Geithner made it clear he believes the treasury secretary should be granted broad powers — after consultation with Federal Reserve officials — to take control of a major financial institution and run it. The treasury chief is an official of the administration, unlike the FDIC, which is an independent regulatory agency.

AIG has become a symbol of reckless risk-taking on Wall Street. The bonuses came even as AIG reported a stunning $62 billion fourth-quarter loss, the biggest in U.S. corporate history. The government has bailed out AIG four times, to the tune of more than $180 billion altogether.

 New York Attorney General Andrew Cuomo said Monday that 15 employees who received some of the largest bonuses from AIG have agreed to return the money, totaling about $50 million.

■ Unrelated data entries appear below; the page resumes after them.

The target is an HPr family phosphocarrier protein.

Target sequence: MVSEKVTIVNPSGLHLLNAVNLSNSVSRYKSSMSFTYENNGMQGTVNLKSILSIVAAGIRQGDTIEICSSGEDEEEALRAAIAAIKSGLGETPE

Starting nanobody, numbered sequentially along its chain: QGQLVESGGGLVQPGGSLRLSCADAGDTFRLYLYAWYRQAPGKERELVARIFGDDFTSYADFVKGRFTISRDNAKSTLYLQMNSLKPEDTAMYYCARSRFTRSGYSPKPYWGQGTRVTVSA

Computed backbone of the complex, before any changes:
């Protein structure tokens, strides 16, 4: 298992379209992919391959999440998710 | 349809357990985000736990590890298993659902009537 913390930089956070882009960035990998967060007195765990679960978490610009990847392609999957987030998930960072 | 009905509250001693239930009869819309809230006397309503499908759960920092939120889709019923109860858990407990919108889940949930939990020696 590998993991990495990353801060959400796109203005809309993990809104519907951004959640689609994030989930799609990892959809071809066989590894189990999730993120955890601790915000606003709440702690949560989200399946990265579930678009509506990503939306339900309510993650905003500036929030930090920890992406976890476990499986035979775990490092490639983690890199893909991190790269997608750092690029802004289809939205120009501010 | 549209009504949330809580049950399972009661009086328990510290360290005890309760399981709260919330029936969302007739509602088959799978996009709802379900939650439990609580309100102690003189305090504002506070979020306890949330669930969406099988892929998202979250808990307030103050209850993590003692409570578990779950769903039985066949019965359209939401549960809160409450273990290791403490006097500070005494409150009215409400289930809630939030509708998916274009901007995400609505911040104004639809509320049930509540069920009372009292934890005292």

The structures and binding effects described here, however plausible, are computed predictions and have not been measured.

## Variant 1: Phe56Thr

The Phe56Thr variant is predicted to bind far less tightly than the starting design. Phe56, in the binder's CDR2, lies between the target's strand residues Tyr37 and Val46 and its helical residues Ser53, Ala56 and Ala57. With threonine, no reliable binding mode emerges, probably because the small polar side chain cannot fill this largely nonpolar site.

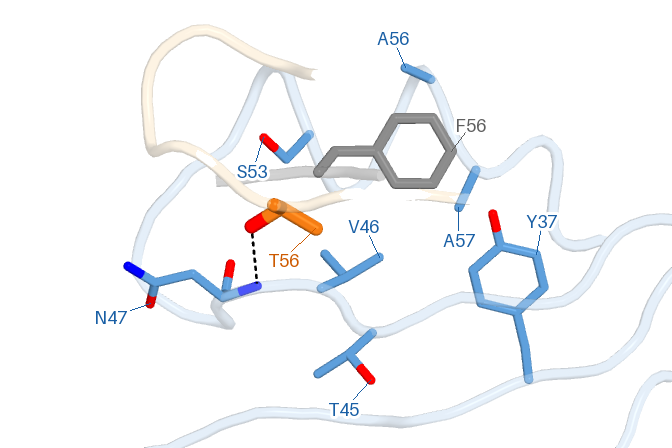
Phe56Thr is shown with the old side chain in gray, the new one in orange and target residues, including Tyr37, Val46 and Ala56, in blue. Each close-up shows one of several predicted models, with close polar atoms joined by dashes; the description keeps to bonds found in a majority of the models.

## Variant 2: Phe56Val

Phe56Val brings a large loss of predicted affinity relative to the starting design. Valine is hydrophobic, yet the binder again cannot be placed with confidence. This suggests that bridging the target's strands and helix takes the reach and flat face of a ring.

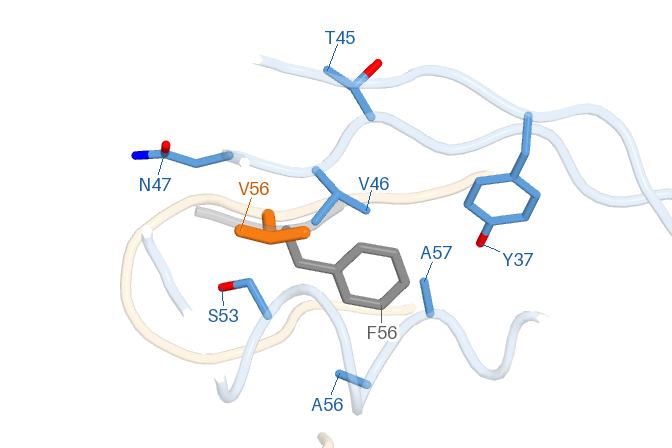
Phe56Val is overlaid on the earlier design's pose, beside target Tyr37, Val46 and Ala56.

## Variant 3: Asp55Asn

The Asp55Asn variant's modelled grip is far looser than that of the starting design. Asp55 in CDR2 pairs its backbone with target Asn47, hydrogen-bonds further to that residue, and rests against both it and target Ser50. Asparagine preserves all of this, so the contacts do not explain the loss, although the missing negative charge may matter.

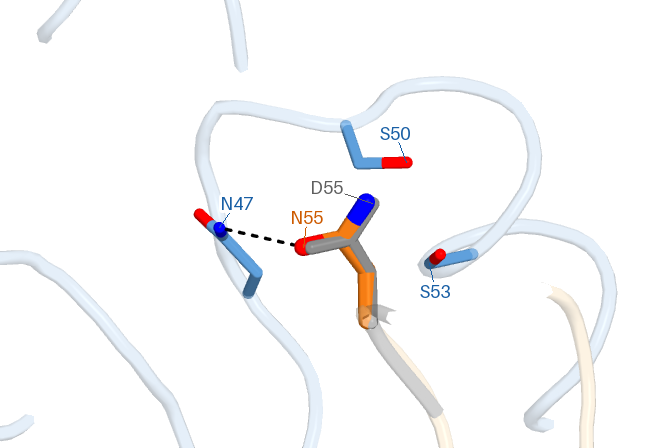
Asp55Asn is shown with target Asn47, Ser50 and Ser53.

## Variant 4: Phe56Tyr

 The House last week voted overwhelmingly to slap 90 percent taxes on the largest bonuses. But Republicans in the Senate are blocking similar legislation, and White House reaction to the legislation has been tepid at best.

 Senate Majority Leader Harry Reid, D-Nev., told reporters on Tuesday Democrats were considering other alternatives.

“The issue is not over,” he said.

 But House Majority Leader Steny Hoyer, D-Md., said, “If the money is returned, the legislation may no longer be necessary.”

Senate Republican Leader Mitch McConnell said Geithner should get credit for trying to fix the financial system.

“That’s the real issue. And at least he’s grappling with that,” McConnell said.